Blog 5 of 7: How are Core Service Providers Viewed?
By CSBS Chief Economist Thomas F. Siems, Temple University Professor of Finance and CSBS Adjunct Research Scholar Jonathan A. Scott and Federal Reserve Bank of St. Louis Supervision Policy, Research and Analysis Manager Meredith A. Covington
Adapting to the Digital Age Series
- Blog 1: Macroeconomic Forces
- Blog 2: Competitive Forces
- Blog 3: Tech Usage
- Blog 4: Is Tech an Opportunity or a Threat?
- Blog 5: How are Core Services Providers Viewed?
- Blog 6: Tech Investment and Mergers and Acquisitions
- Blog 7: Community Bankers’ View of Technology
In this seven-part blog series, we explore how community banks are adapting to a changing digital landscape by analyzing banking and technology questions from the 2021 CSBS National Survey of Community Banks. Survey results are presented each fall at the annual Community Banking in the 21st Century Research and Policy Conference, sponsored by CSBS, the Federal Reserve and the Federal Deposit Insurance Corp.
In the fifth installment in this series, we examine how community bankers view their core service providers.
In today’s technology-driven banking environment, a community bank’s relationship with its core service provider should be a strategic partnership that supports its business objectives. In our previous blog post, we found that community banks view future technological innovation more as an opportunity than a threat, particularly for high tech-usage banks and larger banks. So, how satisfied are community banks with their core service provider?
The 2021 CSBS National Survey of Community Banks (Survey) provides a unique look at how community banks view their relationship with their CSPs. As shown in Chart 1, of the 213 banks that responded to a question about their provider of digital banking support, over half reported relying exclusively on their traditional core service provider (e.g., Jack Henry, FISERVE, or FIS). Over 30% reported they relied on their current core service provider and other providers, which likely includes vendors that provide specialized applications for mobile banking that “bolt on” to the core service provider platform (e.g., Q2). About 16% of those responding to the question reported they rely on their current core service provider but are seeking a fintech relationship, perhaps for a banking-as-a-service partnership. Only four respondents (two percent of those answering the question) reported that a fintech firm was their source of digital banking support and two responded that they use no external provider (presumably in-house only).

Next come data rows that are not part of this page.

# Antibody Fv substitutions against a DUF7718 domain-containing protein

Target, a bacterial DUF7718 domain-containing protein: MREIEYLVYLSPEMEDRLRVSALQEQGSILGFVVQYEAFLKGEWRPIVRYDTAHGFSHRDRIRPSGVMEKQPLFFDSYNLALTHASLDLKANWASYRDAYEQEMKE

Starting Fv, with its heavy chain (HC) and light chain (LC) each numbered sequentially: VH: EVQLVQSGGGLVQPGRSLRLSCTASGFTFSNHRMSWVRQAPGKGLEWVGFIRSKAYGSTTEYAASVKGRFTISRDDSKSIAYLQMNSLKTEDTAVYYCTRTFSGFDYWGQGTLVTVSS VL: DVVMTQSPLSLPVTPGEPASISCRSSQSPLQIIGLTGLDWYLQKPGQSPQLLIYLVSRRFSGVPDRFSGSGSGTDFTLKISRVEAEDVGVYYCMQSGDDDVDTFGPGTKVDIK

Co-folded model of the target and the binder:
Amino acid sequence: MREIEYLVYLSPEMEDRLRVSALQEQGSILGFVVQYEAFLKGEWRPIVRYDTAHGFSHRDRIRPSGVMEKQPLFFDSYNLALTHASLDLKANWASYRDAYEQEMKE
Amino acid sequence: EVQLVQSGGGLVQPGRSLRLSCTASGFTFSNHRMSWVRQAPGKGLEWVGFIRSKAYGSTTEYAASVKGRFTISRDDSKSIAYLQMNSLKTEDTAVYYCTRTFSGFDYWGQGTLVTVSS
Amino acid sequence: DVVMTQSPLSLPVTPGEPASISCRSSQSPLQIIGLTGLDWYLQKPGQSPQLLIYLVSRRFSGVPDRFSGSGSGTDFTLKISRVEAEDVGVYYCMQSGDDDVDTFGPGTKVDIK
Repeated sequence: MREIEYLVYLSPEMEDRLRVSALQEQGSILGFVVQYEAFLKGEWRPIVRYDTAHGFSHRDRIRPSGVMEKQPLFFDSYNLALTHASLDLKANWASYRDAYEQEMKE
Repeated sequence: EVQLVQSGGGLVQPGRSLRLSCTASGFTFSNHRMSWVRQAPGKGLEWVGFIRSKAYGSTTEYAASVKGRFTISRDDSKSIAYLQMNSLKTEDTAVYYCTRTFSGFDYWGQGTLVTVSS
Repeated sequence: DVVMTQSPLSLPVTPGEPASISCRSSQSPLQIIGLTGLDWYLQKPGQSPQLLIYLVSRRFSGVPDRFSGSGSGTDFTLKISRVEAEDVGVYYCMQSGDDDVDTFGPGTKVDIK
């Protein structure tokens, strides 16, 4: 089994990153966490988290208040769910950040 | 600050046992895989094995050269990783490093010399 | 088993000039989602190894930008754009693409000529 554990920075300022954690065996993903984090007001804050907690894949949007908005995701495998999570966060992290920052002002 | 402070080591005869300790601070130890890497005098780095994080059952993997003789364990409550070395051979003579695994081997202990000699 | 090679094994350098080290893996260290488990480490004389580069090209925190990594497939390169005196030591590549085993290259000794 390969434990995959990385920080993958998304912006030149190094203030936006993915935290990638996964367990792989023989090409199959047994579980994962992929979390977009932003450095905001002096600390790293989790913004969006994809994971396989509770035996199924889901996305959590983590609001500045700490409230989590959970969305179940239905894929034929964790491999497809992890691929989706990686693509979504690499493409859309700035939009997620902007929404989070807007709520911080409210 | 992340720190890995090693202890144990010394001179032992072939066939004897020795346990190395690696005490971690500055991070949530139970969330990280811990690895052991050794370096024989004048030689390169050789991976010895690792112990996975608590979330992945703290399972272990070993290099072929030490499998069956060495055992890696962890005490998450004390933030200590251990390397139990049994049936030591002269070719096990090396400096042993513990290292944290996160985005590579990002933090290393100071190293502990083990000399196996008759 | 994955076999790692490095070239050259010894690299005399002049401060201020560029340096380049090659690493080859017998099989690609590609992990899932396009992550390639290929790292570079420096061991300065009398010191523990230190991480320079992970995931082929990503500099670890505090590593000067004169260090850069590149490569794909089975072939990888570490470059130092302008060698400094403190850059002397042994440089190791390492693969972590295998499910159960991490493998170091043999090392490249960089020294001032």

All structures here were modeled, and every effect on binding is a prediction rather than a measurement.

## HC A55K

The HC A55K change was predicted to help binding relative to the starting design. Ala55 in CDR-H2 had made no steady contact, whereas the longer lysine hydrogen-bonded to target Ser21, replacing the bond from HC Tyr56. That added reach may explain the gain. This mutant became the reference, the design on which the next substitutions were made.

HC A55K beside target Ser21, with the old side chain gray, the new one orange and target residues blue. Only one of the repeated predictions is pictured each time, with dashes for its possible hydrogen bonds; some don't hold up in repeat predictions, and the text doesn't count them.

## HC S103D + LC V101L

A more detailed perspective of the tech ecosystem comes from questions about service satisfaction with both outside and in-house core processing. The dimensions of satisfaction include cost, speed of innovation, tech sophistication, ability to roll out new products, customer service, compatibility with other vendors and contract flexibility. Unlike the question about provision of digital banking services, most of the survey respondents answered these questions. Using the responses to both sets of questions (outside versus in-house), Chart 2 shows that approximately 82% rely primarily on an external core processor only, 12% rely on in-house core processing only, and 5% use both.
For banks relying on external core service providers only, Chart 3 shows net satisfaction (defined here by subtracting the percentage of responses for “very satisfied and “satisfied” from the percentage that are “dissatisfied” and “very dissatisfied”) for each of the nine service dimensions included in the Survey. External core service providers were ranked highest for risk management (81%), security (73%), and tech sophistication (41%) and lowest for contract flexibility (-21%), cost (-8%) and innovation speed (5%).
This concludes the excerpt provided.